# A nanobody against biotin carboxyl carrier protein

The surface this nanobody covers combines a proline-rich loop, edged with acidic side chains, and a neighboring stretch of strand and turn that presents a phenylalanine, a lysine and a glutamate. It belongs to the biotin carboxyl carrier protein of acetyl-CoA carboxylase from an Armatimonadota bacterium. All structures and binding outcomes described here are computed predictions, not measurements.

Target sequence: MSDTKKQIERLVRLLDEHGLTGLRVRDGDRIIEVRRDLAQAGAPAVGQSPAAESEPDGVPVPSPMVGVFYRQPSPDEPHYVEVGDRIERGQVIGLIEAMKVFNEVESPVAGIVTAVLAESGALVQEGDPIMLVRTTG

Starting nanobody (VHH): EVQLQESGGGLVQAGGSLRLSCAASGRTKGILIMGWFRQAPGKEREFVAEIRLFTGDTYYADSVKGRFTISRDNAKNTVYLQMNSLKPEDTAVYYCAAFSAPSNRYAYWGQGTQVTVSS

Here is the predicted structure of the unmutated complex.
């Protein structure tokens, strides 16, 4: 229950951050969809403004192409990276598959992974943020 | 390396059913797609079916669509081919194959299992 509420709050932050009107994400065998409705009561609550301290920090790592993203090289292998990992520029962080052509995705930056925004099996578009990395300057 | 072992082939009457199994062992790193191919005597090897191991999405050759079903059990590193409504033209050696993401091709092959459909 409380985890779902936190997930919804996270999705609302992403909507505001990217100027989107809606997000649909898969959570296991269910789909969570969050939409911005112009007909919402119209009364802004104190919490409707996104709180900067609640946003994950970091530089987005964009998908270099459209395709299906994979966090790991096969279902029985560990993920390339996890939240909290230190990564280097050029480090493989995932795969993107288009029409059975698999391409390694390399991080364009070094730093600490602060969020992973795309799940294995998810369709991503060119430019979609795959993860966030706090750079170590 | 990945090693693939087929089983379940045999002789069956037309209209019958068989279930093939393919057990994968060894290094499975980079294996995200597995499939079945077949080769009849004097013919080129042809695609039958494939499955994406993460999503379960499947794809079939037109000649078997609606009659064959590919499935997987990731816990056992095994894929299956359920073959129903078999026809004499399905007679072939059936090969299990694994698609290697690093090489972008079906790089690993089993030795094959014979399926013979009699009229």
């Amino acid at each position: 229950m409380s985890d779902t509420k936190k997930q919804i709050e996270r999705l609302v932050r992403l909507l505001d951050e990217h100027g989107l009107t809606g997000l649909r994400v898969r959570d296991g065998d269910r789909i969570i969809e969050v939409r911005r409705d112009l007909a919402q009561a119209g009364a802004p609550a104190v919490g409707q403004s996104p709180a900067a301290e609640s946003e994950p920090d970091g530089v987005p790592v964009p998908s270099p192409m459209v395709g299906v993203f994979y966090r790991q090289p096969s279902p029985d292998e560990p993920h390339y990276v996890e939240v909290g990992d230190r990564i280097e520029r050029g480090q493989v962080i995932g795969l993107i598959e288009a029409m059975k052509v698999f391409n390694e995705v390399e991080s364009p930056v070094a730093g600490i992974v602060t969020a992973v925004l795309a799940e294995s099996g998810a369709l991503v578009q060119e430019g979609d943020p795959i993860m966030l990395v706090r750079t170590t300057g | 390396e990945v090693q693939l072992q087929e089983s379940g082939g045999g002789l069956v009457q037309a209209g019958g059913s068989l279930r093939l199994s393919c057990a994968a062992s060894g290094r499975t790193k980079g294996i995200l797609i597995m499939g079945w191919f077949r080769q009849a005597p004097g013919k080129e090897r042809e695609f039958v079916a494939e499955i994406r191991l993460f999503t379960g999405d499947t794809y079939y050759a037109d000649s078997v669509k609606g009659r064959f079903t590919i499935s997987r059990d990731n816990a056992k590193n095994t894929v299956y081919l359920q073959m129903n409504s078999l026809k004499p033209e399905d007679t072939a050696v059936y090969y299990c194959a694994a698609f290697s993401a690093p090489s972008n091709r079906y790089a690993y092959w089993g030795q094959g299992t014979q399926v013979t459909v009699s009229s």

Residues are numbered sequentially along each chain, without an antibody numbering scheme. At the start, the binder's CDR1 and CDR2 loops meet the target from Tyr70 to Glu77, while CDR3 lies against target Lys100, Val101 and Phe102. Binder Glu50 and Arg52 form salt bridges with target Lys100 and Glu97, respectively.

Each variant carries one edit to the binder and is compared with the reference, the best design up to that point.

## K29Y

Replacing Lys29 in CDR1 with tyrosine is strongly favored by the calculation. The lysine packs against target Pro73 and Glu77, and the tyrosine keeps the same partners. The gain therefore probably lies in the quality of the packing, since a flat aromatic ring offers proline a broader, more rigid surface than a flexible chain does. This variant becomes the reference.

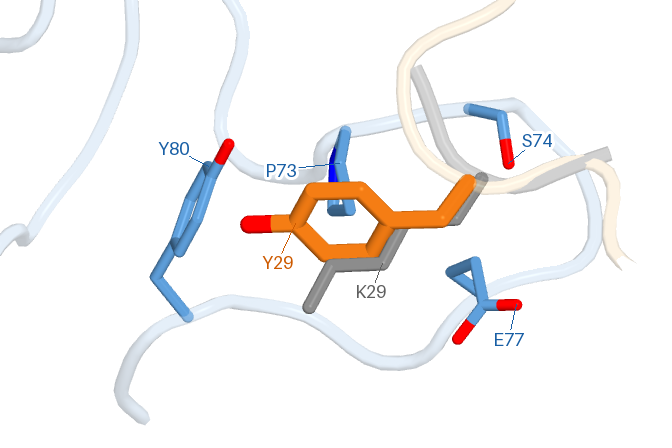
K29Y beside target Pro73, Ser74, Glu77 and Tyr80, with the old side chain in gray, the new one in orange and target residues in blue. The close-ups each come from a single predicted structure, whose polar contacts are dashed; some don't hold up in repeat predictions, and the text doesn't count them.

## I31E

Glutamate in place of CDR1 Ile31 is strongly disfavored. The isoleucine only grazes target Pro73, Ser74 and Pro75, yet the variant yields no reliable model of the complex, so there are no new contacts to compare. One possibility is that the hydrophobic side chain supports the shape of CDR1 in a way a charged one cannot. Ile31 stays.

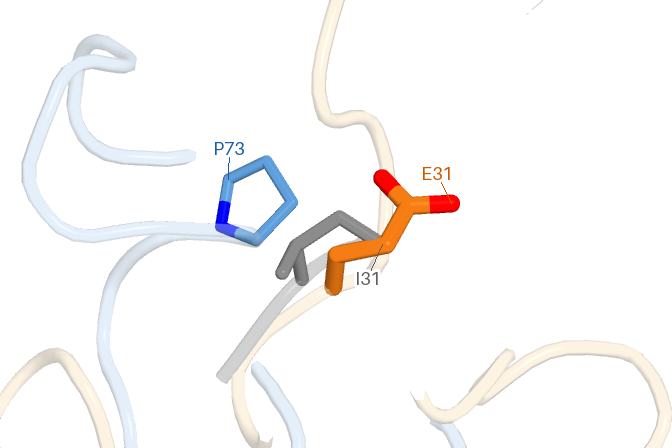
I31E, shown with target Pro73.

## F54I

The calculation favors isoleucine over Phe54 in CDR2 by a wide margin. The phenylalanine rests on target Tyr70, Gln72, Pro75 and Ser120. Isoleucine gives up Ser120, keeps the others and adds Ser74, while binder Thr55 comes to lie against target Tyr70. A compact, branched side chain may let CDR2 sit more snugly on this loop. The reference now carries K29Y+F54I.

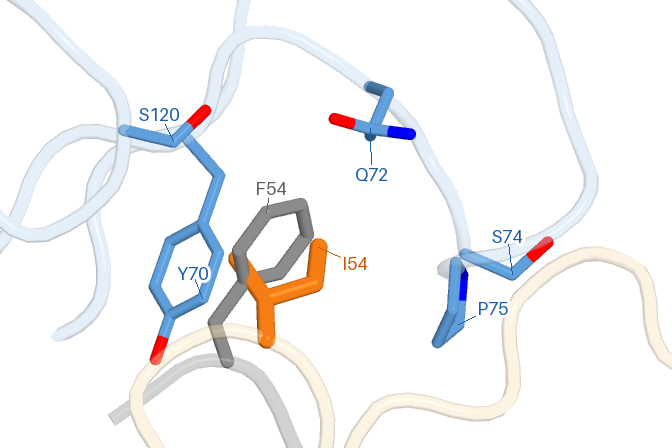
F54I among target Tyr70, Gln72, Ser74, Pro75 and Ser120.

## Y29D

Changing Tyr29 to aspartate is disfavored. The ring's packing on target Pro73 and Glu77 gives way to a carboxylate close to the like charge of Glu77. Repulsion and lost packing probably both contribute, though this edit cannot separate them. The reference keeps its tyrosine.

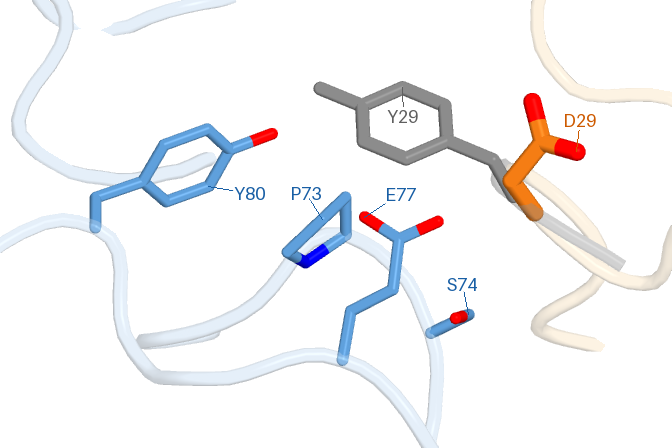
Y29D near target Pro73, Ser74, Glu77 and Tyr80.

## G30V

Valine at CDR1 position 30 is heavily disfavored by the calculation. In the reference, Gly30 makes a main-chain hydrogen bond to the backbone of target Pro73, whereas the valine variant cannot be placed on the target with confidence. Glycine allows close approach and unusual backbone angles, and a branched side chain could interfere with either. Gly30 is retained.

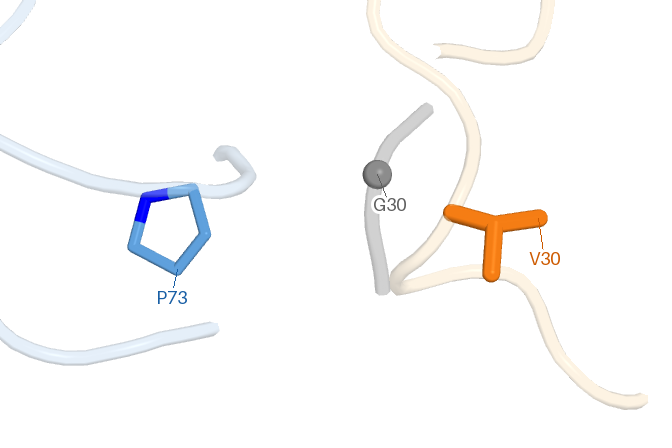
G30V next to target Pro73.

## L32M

How to complete this task
Write every entry out again exactly, dropping the pictures.

Reply to the task
# A nanobody against biotin carboxyl carrier protein

The surface this nanobody covers combines a proline-rich loop, edged with acidic side chains, and a neighboring stretch of strand and turn that presents a phenylalanine, a lysine and a glutamate. It belongs to the biotin carboxyl carrier protein of acetyl-CoA carboxylase from an Armatimonadota bacterium. All structures and binding outcomes described here are computed predictions, not measurements.

Target sequence: MSDTKKQIERLVRLLDEHGLTGLRVRDGDRIIEVRRDLAQAGAPAVGQSPAAESEPDGVPVPSPMVGVFYRQPSPDEPHYVEVGDRIERGQVIGLIEAMKVFNEVESPVAGIVTAVLAESGALVQEGDPIMLVRTTG

Starting nanobody (VHH): EVQLQESGGGLVQAGGSLRLSCAASGRTKGILIMGWFRQAPGKEREFVAEIRLFTGDTYYADSVKGRFTISRDNAKNTVYLQMNSLKPEDTAVYYCAAFSAPSNRYAYWGQGTQVTVSS

Here is the predicted structure of the unmutated complex.
């Protein structure tokens, strides 16, 4: 229950951050969809403004192409990276598959992974943020 | 390396059913797609079916669509081919194959299992 509420709050932050009107994400065998409705009561609550301290920090790592993203090289292998990992520029962080052509995705930056925004099996578009990395300057 | 072992082939009457199994062992790193191919005597090897191991999405050759079903059990590193409504033209050696993401091709092959459909 409380985890779902936190997930919804996270999705609302992403909507505001990217100027989107809606997000649909898969959570296991269910789909969570969050939409911005112009007909919402119209009364802004104190919490409707996104709180900067609640946003994950970091530089987005964009998908270099459209395709299906994979966090790991096969279902029985560990993920390339996890939240909290230190990564280097050029480090493989995932795969993107288009029409059975698999391409390694390399991080364009070094730093600490602060969020992973795309799940294995998810369709991503060119430019979609795959993860966030706090750079170590 | 990945090693693939087929089983379940045999002789069956037309209209019958068989279930093939393919057990994968060894290094499975980079294996995200597995499939079945077949080769009849004097013919080129042809695609039958494939499955994406993460999503379960499947794809079939037109000649078997609606009659064959590919499935997987990731816990056992095994894929299956359920073959129903078999026809004499399905007679072939059936090969299990694994698609290697690093090489972008079906790089690993089993030795094959014979399926013979009699009229």
């Amino acid at each position: 229950m409380s985890d779902t509420k936190k997930q919804i709050e996270r999705l609302v932050r992403l909507l505001d951050e990217h100027g989107l009107t809606g997000l649909r994400v898969r959570d296991g065998d269910r789909i969570i969809e969050v939409r911005r409705d112009l007909a919402q009561a119209g009364a802004p609550a104190v919490g409707q403004s996104p709180a900067a301290e609640s946003e994950p920090d970091g530089v987005p790592v964009p998908s270099p192409m459209v395709g299906v993203f994979y966090r790991q090289p096969s279902p029985d292998e560990p993920h390339y990276v996890e939240v909290g990992d230190r990564i280097e520029r050029g480090q493989v962080i995932g795969l993107i598959e288009a029409m059975k052509v698999f391409n390694e995705v390399e991080s364009p930056v070094a730093g600490i992974v602060t969020a992973v925004l795309a799940e294995s099996g998810a369709l991503v578009q060119e430019g979609d943020p795959i993860m966030l990395v706090r750079t170590t300057g | 390396e990945v090693q693939l072992q087929e089983s379940g082939g045999g002789l069956v009457q037309a209209g019958g059913s068989l279930r093939l199994s393919c057990a994968a062992s060894g290094r499975t790193k980079g294996i995200l797609i597995m499939g079945w191919f077949r080769q009849a005597p004097g013919k080129e090897r042809e695609f039958v079916a494939e499955i994406r191991l993460f999503t379960g999405d499947t794809y079939y050759a037109d000649s078997v669509k609606g009659r064959f079903t590919i499935s997987r059990d990731n816990a056992k590193n095994t894929v299956y081919l359920q073959m129903n409504s078999l026809k004499p033209e399905d007679t072939a050696v059936y090969y299990c194959a694994a698609f290697s993401a690093p090489s972008n091709r079906y790089a690993y092959w089993g030795q094959g299992t014979q399926v013979t459909v009699s009229s």

Residues are numbered sequentially along each chain, without an antibody numbering scheme. At the start, the binder's CDR1 and CDR2 loops meet the target from Tyr70 to Glu77, while CDR3 lies against target Lys100, Val101 and Phe102. Binder Glu50 and Arg52 form salt bridges with target Lys100 and Glu97, respectively.

Each variant carries one edit to the binder and is compared with the reference, the best design up to that point.

## K29Y

Replacing Lys29 in CDR1 with tyrosine is strongly favored by the calculation. The lysine packs against target Pro73 and Glu77, and the tyrosine keeps the same partners. The gain therefore probably lies in the quality of the packing, since a flat aromatic ring offers proline a broader, more rigid surface than a flexible chain does. This variant becomes the reference.

K29Y beside target Pro73, Ser74, Glu77 and Tyr80, with the old side chain in gray, the new one in orange and target residues in blue. The close-ups each come from a single predicted structure, whose polar contacts are dashed; some don't hold up in repeat predictions, and the text doesn't count them.

## I31E

Glutamate in place of CDR1 Ile31 is strongly disfavored. The isoleucine only grazes target Pro73, Ser74 and Pro75, yet the variant yields no reliable model of the complex, so there are no new contacts to compare. One possibility is that the hydrophobic side chain supports the shape of CDR1 in a way a charged one cannot. Ile31 stays.

I31E, shown with target Pro73.

## F54I

The calculation favors isoleucine over Phe54 in CDR2 by a wide margin. The phenylalanine rests on target Tyr70, Gln72, Pro75 and Ser120. Isoleucine gives up Ser120, keeps the others and adds Ser74, while binder Thr55 comes to lie against target Tyr70. A compact, branched side chain may let CDR2 sit more snugly on this loop. The reference now carries K29Y+F54I.

F54I among target Tyr70, Gln72, Ser74, Pro75 and Ser120.

## Y29D

Changing Tyr29 to aspartate is disfavored. The ring's packing on target Pro73 and Glu77 gives way to a carboxylate close to the like charge of Glu77. Repulsion and lost packing probably both contribute, though this edit cannot separate them. The reference keeps its tyrosine.

Y29D near target Pro73, Ser74, Glu77 and Tyr80.

## G30V

Valine at CDR1 position 30 is heavily disfavored by the calculation. In the reference, Gly30 makes a main-chain hydrogen bond to the backbone of target Pro73, whereas the valine variant cannot be placed on the target with confidence. Glycine allows close approach and unusual backbone angles, and a branched side chain could interfere with either. Gly30 is retained.

G30V next to target Pro73.

## L32M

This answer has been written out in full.